Post-election Goods and Services Tax (GST) Council meeting is anticipated to take into account the different rate slabs for the textile. This is the first meeting after the elections which is going to held in the initial half of this month and rationale the divergent rates of textile products under the textile sector.
“Removal of anomalies in tax rates in the sector is one of several issues that needs immediate attention,” said a government source.
The new government has started pressing pedals for many reforms which needed urgent attention. According to the government, many GST rates need to rational to let our economy gather pace and flourish. The GST rates under the textile industry are one of them which seeks hair-trigger TLC.

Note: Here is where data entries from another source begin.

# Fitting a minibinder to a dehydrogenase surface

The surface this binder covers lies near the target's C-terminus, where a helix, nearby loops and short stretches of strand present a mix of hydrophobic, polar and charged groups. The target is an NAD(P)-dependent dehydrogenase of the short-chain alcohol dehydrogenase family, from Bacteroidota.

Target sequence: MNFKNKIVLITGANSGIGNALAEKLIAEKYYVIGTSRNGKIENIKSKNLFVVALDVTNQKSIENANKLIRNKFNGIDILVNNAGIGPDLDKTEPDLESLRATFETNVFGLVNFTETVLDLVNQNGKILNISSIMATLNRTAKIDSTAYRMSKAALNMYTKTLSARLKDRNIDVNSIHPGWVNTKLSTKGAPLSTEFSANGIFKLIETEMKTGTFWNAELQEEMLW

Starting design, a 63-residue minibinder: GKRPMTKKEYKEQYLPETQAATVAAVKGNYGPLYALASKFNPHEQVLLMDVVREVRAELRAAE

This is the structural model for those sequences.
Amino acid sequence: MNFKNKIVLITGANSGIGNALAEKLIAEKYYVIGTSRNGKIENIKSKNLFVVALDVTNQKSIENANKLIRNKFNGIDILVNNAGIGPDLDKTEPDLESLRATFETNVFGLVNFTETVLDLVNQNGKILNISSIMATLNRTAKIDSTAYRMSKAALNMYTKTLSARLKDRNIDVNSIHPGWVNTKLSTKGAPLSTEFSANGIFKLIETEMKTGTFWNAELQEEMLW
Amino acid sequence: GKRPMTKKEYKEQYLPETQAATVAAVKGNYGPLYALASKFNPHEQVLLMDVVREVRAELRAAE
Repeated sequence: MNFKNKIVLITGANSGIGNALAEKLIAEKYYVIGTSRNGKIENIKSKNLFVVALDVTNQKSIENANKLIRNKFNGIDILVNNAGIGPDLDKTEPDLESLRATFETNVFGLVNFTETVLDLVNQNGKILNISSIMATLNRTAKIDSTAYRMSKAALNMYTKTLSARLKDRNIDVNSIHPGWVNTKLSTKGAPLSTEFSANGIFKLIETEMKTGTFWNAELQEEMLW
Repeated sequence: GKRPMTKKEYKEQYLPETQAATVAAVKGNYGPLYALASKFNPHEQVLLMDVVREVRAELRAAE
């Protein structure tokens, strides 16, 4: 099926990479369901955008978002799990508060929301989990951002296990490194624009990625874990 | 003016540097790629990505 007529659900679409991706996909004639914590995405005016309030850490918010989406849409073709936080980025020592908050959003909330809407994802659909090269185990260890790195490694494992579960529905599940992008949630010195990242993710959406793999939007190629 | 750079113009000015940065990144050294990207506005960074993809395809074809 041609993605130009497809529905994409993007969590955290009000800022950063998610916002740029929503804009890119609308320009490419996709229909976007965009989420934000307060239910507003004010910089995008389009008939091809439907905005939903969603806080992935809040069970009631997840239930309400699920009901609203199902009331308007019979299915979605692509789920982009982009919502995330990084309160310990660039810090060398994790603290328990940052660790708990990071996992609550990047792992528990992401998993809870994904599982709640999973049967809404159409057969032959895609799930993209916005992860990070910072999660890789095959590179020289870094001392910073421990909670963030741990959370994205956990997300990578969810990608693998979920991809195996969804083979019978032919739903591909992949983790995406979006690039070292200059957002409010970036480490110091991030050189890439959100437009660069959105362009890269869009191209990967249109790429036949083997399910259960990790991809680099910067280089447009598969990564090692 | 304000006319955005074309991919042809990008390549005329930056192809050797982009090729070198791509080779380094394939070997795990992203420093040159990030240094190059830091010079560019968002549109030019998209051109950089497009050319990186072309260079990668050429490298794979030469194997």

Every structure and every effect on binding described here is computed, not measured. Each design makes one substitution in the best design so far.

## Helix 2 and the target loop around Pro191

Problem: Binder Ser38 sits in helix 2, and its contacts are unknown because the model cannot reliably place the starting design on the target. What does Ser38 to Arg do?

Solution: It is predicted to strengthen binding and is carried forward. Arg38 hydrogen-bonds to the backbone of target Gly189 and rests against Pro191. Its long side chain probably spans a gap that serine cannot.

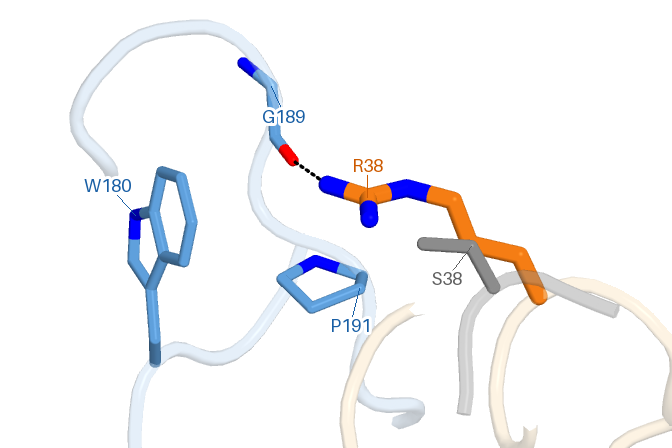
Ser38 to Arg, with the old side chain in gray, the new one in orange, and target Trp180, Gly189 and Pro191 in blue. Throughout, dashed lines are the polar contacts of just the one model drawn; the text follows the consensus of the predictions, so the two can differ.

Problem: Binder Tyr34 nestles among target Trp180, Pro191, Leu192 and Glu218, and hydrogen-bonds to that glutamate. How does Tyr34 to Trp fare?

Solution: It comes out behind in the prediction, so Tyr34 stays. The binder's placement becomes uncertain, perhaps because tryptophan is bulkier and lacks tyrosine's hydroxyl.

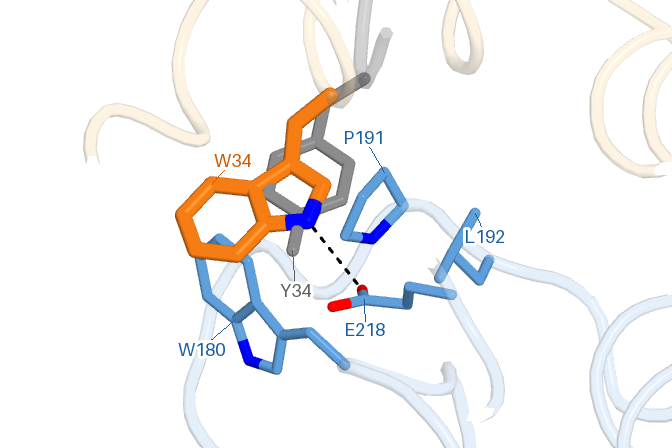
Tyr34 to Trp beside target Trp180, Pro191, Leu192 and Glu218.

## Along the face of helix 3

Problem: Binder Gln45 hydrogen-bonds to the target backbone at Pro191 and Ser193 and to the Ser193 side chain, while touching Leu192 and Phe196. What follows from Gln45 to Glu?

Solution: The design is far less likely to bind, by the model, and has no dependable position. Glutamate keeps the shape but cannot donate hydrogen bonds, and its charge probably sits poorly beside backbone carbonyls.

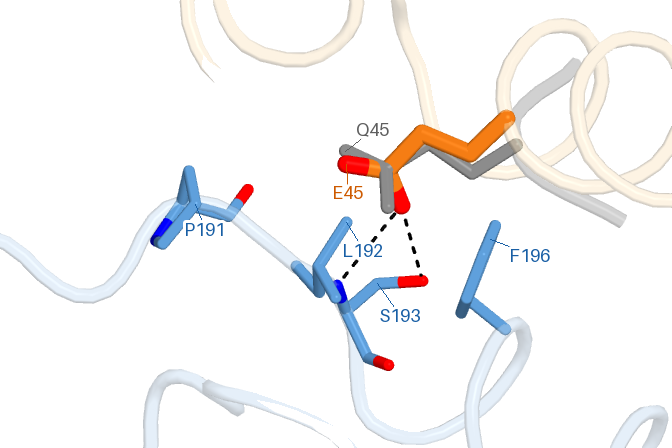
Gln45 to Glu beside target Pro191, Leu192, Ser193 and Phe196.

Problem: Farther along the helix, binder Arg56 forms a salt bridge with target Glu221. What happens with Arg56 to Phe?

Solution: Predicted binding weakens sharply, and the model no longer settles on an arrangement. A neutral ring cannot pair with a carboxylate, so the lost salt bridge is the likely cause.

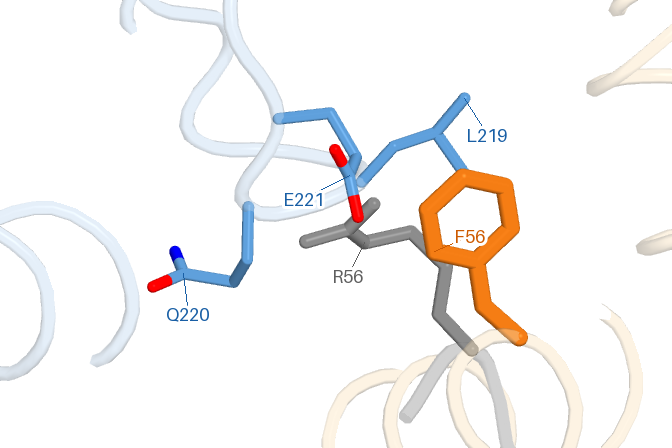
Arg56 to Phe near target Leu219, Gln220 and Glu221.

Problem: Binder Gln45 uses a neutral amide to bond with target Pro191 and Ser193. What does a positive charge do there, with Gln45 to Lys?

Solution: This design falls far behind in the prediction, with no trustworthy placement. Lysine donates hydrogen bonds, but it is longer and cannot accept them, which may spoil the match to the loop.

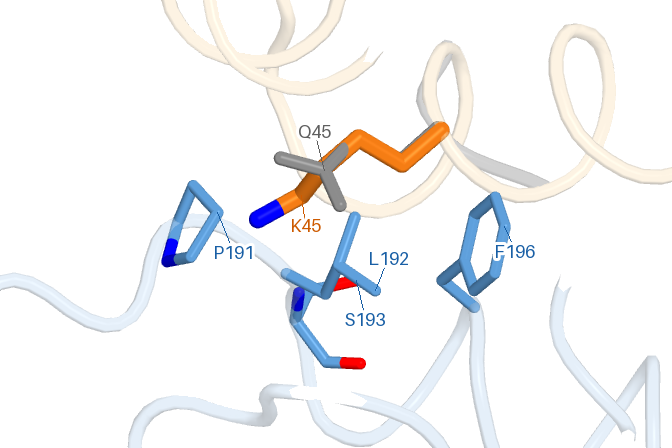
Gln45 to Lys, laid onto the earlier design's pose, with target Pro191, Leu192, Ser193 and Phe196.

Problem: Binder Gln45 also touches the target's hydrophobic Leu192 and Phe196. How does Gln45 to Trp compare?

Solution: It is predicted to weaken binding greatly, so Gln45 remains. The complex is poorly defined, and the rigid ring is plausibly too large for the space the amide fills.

In the current scenario, there are three different rates, which are 5, 12 and 18 per cent, for various textile goods. This inconsistency in rates is troublesome for textile industrialists, especially for the exporters. The GST rates need to be rationalised ASAP and in concordant with the international market.
When we consider our GST rates at global font, we discover a single rate regime prevailing in other countries, like Thailand which is having single rate of 10 per cent on textile, China which is having single tax rate slab of 16 per cent for textile products , and Indonesia which has 7 per cent tax rate under textile industry, because of which they are enjoying better products and more profit margins. Whereas in India the disparate is creating hassles for textile dealers, especially during refund to exporters.
In addition to the rarity in the tax rates, the customs duties sum up situation for the exporter. The government is taking measures for intellectualizing the custom duty as well as the GST rates, well-considering the norms of the World Trade Organisation (WTO) and deliberately discussing the issues.
The GST council meeting which is going to hold this month will ratiocinate the same in consonance with the Global market. In addition, the GST council will ponder on curtailing the rate of cement from 28 per cent to 18 per cent. Since this reduction will consequence loss of Rs 13,000 crore to the government treasury so it needs to be backed by an utter and unmitigated consent.